- **Assignment**: Copy word for word the lines in the records below, starting at the line with "The S2G/T3D variant" and ending at the line with "## I21M and L27V". Skip the pictures.

Supplied information START

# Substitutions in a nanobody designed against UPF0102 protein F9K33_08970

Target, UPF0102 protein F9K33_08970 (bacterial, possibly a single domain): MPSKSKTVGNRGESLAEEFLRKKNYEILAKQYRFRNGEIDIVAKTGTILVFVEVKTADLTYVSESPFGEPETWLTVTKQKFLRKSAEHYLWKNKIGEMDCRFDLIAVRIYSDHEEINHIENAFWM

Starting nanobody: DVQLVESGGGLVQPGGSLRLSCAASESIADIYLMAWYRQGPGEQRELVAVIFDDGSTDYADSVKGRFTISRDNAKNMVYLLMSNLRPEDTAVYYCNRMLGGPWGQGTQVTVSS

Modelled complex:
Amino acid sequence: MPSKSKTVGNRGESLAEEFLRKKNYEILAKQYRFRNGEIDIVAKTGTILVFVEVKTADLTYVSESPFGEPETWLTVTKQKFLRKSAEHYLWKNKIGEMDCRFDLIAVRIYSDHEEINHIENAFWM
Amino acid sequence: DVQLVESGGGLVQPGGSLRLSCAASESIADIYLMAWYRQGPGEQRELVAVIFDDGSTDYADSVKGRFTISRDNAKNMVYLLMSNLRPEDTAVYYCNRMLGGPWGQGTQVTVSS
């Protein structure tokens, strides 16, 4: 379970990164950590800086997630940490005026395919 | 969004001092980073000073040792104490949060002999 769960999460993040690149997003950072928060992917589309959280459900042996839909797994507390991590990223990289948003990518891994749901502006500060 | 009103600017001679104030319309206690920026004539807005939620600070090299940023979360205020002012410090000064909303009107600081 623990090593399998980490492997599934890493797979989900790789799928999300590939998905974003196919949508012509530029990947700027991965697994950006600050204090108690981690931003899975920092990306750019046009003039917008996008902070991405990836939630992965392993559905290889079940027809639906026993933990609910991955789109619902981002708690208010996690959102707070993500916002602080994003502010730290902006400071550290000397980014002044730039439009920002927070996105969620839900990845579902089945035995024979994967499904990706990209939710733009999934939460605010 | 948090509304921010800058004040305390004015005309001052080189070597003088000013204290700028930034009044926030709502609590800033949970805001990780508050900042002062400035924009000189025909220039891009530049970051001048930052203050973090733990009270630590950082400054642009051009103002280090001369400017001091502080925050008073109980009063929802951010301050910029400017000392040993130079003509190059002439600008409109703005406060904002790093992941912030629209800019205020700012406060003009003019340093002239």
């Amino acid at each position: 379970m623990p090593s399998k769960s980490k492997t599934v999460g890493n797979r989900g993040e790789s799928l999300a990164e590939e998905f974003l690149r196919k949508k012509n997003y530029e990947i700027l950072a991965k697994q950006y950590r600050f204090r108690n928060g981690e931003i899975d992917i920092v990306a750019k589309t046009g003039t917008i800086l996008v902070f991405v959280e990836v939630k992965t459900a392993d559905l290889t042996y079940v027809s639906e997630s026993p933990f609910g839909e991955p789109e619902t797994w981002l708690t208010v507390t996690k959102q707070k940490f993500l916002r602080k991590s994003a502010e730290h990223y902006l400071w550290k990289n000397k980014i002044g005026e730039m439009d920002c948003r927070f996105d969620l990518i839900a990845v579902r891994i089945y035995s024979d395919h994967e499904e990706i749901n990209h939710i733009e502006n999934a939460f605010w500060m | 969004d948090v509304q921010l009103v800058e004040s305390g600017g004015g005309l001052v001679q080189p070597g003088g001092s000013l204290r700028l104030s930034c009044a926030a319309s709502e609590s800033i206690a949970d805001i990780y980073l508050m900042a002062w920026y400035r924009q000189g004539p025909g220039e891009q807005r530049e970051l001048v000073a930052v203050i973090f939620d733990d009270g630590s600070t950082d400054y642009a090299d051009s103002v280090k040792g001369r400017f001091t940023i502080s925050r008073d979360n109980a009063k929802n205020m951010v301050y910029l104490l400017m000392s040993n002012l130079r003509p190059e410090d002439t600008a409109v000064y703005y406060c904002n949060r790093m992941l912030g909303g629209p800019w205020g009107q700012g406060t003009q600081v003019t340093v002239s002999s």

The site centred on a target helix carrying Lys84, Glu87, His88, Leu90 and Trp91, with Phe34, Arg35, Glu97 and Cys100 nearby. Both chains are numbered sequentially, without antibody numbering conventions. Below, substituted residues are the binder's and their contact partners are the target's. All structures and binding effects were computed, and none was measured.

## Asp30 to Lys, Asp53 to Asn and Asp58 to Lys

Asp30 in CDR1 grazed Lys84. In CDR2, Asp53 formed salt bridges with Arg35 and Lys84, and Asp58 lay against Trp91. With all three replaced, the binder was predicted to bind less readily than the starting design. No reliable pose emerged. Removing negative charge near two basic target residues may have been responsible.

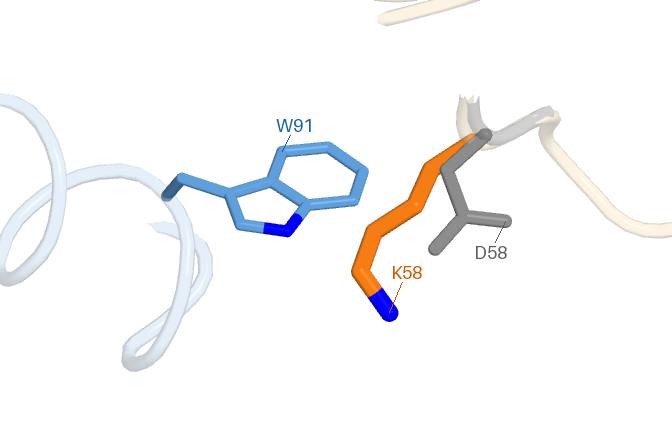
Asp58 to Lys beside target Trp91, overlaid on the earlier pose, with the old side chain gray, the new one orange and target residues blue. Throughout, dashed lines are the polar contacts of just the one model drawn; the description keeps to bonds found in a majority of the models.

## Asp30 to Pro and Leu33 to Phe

Supplied information END
Supplied information START

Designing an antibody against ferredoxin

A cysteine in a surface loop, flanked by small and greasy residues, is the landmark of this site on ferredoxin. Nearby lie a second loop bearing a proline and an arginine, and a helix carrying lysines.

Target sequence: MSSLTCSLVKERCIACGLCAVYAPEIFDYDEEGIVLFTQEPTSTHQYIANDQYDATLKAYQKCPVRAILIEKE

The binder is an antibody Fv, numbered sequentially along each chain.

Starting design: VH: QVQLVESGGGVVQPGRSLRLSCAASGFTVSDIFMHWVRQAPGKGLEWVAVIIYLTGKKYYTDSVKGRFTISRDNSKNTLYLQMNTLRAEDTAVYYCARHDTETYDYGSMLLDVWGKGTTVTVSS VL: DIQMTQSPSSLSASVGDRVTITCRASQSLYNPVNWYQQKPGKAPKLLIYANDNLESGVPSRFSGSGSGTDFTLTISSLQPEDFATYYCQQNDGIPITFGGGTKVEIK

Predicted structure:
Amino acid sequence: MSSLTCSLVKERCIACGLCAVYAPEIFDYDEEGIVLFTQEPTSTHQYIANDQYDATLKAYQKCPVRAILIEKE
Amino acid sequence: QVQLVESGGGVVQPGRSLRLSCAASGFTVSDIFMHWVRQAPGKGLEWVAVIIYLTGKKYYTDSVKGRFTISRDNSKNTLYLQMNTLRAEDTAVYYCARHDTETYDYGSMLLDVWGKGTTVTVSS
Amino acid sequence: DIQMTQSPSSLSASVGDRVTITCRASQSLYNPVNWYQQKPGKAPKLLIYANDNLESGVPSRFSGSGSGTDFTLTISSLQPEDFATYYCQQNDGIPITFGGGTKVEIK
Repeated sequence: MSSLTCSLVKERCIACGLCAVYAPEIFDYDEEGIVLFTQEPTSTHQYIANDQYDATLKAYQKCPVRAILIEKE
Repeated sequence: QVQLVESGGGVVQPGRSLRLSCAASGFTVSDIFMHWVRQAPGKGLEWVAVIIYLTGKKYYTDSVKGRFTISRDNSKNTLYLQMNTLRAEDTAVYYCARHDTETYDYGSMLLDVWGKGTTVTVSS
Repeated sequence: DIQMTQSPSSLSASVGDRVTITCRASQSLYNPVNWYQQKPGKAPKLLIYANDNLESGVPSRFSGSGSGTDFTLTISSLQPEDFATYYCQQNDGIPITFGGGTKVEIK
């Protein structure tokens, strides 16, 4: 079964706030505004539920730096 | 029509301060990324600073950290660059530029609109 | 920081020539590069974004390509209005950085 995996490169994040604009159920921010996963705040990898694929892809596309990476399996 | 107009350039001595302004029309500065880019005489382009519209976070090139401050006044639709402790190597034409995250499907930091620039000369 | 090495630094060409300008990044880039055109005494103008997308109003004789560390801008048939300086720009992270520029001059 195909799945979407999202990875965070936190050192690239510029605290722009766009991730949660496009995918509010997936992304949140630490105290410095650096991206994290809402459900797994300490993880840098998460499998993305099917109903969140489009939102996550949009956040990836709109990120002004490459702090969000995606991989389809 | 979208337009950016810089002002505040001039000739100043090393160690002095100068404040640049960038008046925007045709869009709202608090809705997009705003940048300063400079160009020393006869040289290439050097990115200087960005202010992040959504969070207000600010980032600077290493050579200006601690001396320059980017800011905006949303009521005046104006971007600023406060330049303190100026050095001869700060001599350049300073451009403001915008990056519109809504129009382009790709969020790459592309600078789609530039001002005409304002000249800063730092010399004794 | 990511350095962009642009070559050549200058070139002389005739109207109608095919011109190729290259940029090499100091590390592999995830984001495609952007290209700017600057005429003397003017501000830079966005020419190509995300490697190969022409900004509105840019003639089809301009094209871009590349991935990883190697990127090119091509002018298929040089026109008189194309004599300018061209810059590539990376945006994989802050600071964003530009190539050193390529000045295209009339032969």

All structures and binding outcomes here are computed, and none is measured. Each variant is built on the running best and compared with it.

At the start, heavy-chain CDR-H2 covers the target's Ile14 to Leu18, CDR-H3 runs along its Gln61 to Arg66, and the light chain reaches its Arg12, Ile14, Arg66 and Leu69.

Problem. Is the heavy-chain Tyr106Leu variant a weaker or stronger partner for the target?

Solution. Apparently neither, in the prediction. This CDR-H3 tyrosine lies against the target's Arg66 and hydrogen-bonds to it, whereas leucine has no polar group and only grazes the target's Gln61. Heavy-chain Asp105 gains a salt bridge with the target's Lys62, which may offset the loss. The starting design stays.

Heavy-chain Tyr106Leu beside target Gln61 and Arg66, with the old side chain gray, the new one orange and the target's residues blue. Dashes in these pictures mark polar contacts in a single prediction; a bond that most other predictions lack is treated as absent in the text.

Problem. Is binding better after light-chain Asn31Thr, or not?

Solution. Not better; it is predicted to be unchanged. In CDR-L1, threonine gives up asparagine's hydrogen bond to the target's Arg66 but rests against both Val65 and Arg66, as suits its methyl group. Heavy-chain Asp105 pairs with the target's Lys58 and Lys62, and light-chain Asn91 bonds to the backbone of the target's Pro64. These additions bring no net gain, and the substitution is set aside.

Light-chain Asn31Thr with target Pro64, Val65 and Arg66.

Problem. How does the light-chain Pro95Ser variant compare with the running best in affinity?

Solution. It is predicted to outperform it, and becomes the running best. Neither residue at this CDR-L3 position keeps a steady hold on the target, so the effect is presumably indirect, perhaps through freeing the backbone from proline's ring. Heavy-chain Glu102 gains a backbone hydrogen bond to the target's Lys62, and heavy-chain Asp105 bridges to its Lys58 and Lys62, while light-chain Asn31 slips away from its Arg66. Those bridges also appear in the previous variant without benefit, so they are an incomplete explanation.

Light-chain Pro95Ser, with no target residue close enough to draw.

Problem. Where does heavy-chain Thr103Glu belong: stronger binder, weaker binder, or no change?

Supplied information END
Supplied information START

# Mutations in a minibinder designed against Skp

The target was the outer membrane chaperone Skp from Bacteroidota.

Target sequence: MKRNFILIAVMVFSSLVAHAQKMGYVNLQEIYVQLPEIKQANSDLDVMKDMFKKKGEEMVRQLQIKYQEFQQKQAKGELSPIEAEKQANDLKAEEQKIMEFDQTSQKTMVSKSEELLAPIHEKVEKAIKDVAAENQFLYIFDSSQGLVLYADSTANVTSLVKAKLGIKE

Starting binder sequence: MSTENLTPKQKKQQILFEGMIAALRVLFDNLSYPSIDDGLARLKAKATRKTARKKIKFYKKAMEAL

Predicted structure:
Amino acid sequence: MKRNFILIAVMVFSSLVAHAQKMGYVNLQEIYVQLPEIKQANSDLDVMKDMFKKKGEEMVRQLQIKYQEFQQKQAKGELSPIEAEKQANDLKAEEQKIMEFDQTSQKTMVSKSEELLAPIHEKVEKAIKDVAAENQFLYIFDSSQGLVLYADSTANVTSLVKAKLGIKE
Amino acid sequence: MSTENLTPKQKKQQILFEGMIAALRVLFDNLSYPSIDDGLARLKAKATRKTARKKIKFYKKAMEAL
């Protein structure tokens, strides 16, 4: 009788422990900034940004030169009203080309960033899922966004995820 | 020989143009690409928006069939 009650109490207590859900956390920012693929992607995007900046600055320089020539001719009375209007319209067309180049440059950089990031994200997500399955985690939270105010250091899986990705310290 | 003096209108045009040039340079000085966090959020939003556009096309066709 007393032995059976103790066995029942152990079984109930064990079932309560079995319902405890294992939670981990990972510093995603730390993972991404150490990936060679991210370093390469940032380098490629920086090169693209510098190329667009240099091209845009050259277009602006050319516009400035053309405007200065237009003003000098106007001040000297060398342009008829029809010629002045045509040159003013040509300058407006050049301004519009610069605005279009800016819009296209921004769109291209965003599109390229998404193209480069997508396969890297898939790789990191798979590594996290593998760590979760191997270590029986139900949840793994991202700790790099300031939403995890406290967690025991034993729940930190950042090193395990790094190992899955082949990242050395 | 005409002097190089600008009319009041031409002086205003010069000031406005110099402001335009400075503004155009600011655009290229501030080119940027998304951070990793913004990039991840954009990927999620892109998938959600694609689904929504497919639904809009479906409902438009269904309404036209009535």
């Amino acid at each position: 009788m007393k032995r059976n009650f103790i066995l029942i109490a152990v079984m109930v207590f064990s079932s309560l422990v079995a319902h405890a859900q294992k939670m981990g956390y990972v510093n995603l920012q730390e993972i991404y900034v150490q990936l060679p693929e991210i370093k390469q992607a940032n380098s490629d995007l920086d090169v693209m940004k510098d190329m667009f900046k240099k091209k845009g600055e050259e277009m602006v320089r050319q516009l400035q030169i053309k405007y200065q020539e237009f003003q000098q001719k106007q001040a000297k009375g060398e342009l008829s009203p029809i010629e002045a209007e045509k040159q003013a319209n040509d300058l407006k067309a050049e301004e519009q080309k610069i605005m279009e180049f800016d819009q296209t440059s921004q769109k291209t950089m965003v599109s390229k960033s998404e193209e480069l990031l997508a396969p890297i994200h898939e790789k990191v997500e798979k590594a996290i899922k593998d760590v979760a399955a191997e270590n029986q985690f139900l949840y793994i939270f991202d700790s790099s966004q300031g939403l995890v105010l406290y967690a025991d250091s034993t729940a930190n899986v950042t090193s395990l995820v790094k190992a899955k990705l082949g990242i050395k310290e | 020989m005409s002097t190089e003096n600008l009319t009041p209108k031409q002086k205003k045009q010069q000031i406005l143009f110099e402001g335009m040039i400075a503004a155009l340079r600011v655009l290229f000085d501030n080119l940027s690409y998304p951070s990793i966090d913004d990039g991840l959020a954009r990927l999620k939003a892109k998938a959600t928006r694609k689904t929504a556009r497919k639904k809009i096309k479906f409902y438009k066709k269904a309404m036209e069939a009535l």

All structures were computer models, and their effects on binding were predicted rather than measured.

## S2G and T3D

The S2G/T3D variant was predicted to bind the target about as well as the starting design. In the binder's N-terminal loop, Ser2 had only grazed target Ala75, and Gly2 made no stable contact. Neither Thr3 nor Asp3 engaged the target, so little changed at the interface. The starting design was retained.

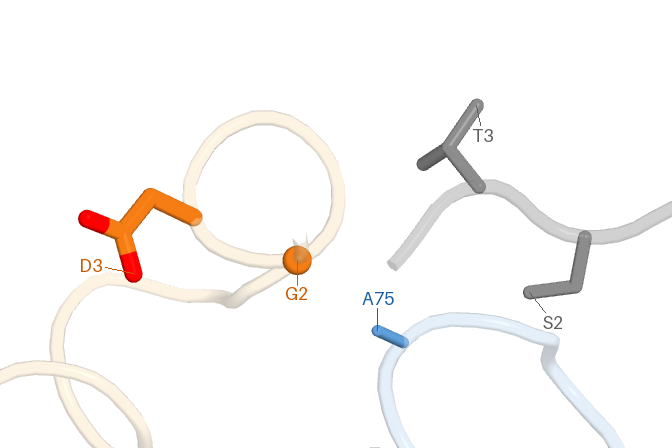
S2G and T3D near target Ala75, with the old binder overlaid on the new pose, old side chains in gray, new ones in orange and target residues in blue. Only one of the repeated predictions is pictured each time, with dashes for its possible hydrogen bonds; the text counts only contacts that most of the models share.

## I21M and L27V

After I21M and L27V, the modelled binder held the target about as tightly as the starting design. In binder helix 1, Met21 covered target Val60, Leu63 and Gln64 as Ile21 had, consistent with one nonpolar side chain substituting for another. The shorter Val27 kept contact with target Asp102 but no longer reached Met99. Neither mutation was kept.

Supplied information END

- **Reply to the exercise**:
The S2G/T3D variant was predicted to bind the target about as well as the starting design. In the binder's N-terminal loop, Ser2 had only grazed target Ala75, and Gly2 made no stable contact. Neither Thr3 nor Asp3 engaged the target, so little changed at the interface. The starting design was retained.

S2G and T3D near target Ala75, with the old binder overlaid on the new pose, old side chains in gray, new ones in orange and target residues in blue. Only one of the repeated predictions is pictured each time, with dashes for its possible hydrogen bonds; the text counts only contacts that most of the models share.

## I21M and L27V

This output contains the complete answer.